◆ Exercise instructions
Scan the records for the word "containing". Copy each line that includes it.

◆ Study material
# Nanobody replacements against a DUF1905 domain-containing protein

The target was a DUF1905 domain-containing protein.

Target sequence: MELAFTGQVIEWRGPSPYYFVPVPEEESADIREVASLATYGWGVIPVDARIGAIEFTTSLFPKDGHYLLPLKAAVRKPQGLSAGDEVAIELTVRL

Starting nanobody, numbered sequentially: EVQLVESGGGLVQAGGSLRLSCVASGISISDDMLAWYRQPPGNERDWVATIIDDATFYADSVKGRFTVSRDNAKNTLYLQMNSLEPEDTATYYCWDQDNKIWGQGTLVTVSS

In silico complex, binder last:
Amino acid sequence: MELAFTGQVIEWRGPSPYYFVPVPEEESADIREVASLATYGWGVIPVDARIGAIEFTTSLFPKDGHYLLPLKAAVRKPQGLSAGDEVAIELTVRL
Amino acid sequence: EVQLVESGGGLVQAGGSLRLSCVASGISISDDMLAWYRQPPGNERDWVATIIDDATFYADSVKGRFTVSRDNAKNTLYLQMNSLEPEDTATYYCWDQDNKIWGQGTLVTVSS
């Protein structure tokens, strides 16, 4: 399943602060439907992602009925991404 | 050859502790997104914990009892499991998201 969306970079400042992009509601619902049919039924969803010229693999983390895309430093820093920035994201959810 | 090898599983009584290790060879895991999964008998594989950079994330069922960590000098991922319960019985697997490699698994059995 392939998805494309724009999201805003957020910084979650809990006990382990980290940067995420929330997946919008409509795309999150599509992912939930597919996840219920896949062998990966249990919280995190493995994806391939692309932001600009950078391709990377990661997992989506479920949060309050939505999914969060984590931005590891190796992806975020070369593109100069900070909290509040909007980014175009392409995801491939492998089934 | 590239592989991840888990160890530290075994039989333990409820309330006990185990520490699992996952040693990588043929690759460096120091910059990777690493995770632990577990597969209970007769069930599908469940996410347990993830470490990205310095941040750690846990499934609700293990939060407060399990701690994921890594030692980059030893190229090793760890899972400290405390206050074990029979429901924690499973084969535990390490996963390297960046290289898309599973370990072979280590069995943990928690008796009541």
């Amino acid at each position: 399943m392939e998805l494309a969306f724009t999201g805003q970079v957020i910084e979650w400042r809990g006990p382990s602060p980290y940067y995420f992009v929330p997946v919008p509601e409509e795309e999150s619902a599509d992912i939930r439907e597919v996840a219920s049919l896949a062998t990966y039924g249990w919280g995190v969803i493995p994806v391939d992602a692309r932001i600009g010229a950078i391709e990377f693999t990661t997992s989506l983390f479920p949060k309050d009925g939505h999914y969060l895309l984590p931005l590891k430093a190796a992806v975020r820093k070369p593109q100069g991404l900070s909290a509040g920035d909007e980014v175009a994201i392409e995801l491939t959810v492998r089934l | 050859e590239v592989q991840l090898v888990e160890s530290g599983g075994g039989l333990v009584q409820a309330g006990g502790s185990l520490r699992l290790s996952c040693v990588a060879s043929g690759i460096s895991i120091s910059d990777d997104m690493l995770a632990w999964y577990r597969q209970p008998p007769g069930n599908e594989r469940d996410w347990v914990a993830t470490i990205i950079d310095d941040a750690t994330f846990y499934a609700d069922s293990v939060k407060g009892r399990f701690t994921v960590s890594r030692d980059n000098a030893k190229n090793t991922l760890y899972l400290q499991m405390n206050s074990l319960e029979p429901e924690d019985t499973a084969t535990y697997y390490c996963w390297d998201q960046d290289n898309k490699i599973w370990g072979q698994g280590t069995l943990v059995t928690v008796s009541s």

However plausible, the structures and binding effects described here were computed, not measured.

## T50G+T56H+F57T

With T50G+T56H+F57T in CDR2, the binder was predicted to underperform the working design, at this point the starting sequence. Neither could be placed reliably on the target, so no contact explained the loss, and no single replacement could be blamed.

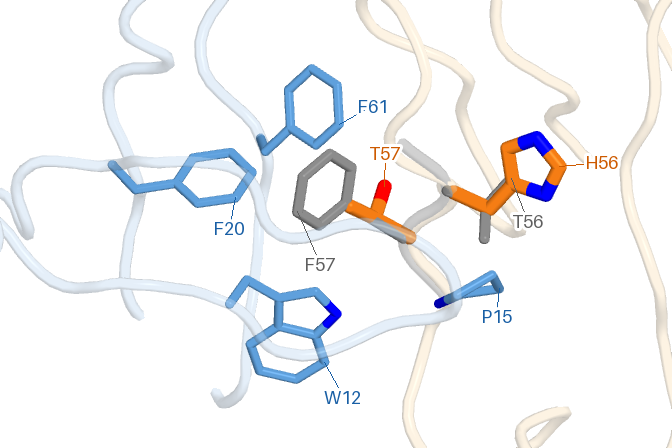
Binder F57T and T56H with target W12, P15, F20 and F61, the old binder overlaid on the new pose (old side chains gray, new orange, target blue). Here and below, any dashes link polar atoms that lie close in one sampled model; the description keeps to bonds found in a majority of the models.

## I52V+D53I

◆ Exercise output
# Nanobody replacements against a DUF1905 domain-containing protein
The target was a DUF1905 domain-containing protein.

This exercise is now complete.